Russ Finn – @RussFinn
Closing songs as singles
You want to know what I do whenever I start a new book? First, I find a nice, quiet place where I can read undisturbed. Then I sit down, crack the book open, and read the very last chapter. Just kidding, I don’t do that because I’m not a fucking psychopath. Why, then, are some bands so insistent on releasing the final song from their album as a single? It happened a few times this month, including one of my all-time favorite bands (who will remain unnamed), and the song wasn’t even that good! I mean, theoretically, shouldn’t the last song be a sort of big, anthemic closer that sends off the whole release? A summation of every track that came before it? Your big final number? Why would you want to drop that song weeks before people can hear it as intended? Obviously, not every album is a sequential story that you can “spoil” the same way you would with a book, but I don’t understand the logic of releasing a song like that by itself. The artist likely spent months creating, recording, and sequencing these songs, so why give away your final curtain call before people have even had a chance to enjoy the whole thing?
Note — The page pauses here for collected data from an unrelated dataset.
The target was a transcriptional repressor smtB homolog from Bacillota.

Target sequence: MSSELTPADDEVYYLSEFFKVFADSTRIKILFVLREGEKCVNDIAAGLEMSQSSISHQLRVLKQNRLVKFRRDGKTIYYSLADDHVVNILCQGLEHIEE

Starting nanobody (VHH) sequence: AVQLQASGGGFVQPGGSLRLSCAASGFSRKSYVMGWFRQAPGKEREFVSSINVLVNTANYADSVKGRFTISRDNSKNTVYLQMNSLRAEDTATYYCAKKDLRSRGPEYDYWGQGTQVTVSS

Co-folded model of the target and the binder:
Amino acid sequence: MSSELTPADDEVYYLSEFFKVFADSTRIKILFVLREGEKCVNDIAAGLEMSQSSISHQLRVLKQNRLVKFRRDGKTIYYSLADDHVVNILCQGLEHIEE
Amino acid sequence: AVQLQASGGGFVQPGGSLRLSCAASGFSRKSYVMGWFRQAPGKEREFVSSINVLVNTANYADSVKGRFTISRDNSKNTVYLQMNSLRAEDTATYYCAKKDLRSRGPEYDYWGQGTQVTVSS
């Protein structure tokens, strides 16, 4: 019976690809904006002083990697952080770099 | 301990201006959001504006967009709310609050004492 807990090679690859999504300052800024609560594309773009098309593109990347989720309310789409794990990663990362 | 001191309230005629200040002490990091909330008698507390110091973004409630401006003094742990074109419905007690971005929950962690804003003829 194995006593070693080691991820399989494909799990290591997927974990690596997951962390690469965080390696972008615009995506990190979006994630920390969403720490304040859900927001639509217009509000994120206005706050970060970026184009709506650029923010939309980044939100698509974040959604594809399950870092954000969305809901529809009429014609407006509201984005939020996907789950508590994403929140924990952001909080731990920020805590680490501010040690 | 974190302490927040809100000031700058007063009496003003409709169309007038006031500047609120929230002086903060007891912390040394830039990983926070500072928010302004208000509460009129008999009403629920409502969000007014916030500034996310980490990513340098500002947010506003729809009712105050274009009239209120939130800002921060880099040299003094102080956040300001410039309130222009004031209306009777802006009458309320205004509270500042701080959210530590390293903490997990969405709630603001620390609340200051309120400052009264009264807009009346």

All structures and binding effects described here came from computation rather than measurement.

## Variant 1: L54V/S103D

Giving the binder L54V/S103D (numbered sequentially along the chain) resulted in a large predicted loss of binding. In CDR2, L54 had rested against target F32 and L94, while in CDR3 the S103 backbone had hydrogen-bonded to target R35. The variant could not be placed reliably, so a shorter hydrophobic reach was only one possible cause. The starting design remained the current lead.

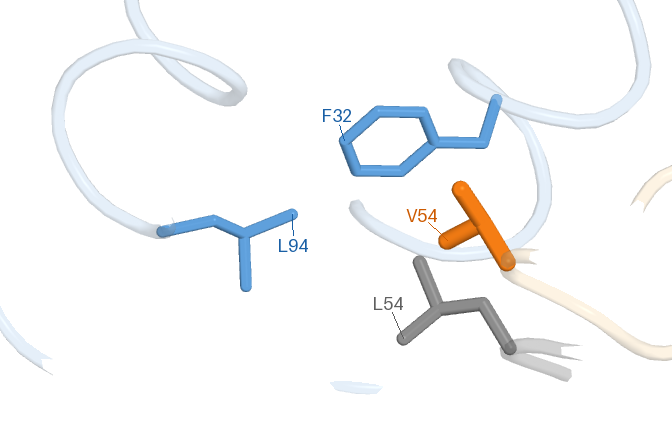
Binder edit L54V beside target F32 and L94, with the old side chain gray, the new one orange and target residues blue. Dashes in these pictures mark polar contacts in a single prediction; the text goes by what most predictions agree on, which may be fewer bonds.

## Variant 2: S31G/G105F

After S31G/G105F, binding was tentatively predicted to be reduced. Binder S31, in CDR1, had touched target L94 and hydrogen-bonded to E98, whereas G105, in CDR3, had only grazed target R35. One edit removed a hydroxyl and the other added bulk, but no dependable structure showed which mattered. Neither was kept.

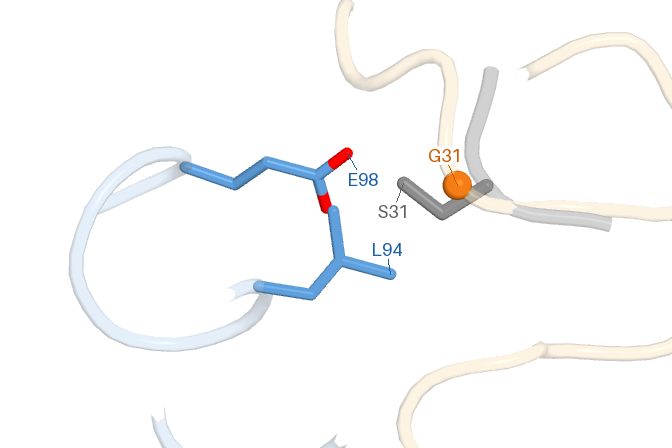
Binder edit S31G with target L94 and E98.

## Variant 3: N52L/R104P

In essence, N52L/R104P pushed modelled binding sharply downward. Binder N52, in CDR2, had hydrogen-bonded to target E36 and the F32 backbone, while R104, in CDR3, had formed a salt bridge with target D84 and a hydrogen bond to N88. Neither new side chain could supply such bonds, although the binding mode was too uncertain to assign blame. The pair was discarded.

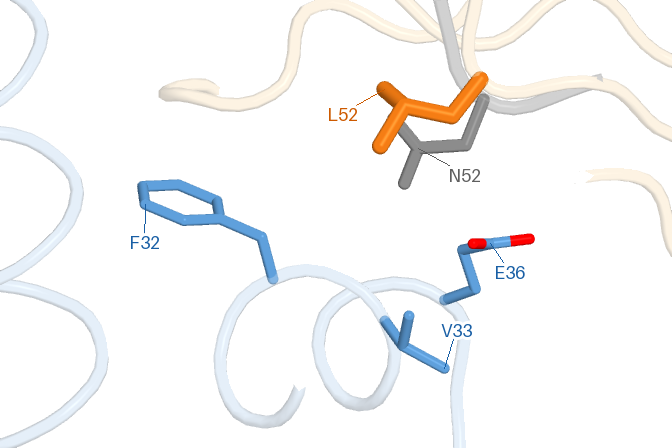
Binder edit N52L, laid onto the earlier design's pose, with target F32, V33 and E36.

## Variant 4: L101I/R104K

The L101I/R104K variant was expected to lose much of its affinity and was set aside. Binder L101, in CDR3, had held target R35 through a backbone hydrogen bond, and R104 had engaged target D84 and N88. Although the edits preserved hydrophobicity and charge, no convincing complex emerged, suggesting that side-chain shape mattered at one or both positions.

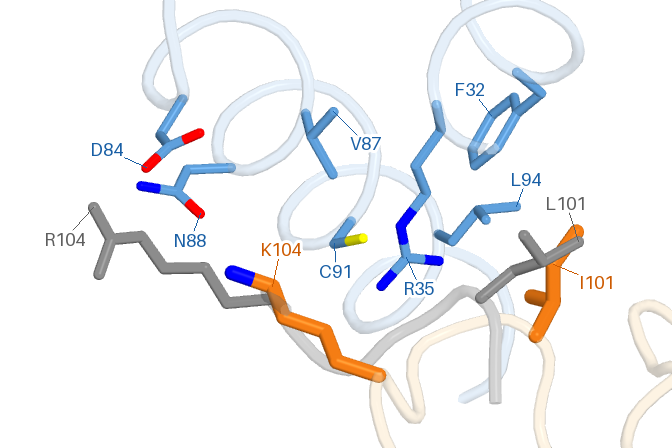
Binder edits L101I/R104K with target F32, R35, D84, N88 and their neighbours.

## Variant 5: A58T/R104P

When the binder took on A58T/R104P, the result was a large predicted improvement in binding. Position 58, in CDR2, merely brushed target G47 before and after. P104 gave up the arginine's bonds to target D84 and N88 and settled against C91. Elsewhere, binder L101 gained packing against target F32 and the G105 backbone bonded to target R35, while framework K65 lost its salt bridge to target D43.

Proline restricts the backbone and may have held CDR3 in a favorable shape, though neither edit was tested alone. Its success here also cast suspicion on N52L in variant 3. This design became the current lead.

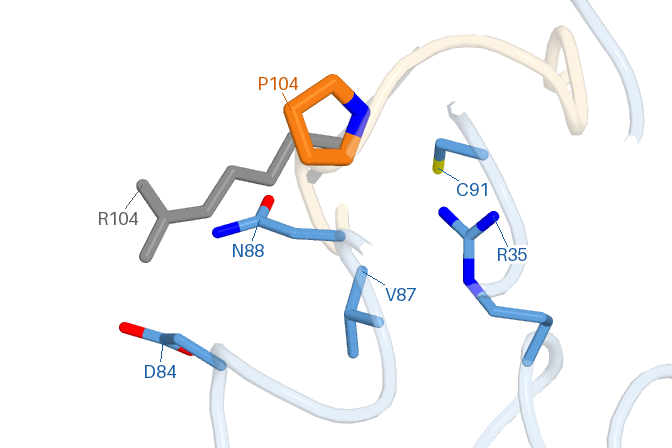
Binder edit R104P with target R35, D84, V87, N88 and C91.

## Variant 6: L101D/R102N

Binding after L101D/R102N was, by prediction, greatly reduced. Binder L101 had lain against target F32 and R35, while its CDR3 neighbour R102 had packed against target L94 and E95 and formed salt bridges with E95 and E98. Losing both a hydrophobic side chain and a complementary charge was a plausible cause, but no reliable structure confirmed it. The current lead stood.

This is really only a problem for dorks like me who keep up with singles as bands release them, but even for a casual fan, there’s gotta be some sense of letdown if you get to the end of your favorite artist’s new album and your first reaction is “I’ve already heard this one.” Let’s plan out our singles a little better, people.
Taylor Grimes – @GeorgeTaylorG
Expecting Anything Of A Band
Frank Ocean – Have you heard of this guy? He had a whole ice rink, and some other stuff happened during his performance at some festival in Indio, CA, a few weeks back. A lot of people got very upset that Frank Ocean’s whole Coachella performance was slapdash and “not what [they] paid for.” Bro, you paid for a weekend of debauchery under the guise of attending a music festival! Did you think everything was going to go exactly to plan? What happens when something else in your life goes a little haywire? Do you check the receipt and ask to speak to the manager? Even worse than that, I saw complaints that Frank didn’t play specific songs! *whiny suburban music nerd voice* “Oh man, can you believe he didn’t play (deep unreleased cut from the Nostalgia Ultra era that I found on Tumblr in 2012)??” YES. YES, I CAN. He probably doesn’t remember the lyrics to a song that he threw aside 11 years ago. This isn’t your show, and you are NOT the main character for every event you pay money to see! Every time you pay for a ticket to a show, you are rolling the dice that something could go poorly. The smoke alarm could get set off by a fog machine, your favorite artist could get food poisoning, you could get an imposter instead of MF DOOM. All of these things are possible, and you hope they don’t happen, but sometimes it does not meet your expectations. Doesn’t that make the story a little more fun to you? It is more interesting to say, “I was at the Snowing reunion show where John Galm got pissed and spiked his bass into the ground,” than, “Oh yeah, I saw Snowing one time. Pretty good band!” Buy the ticket, enjoy the ride.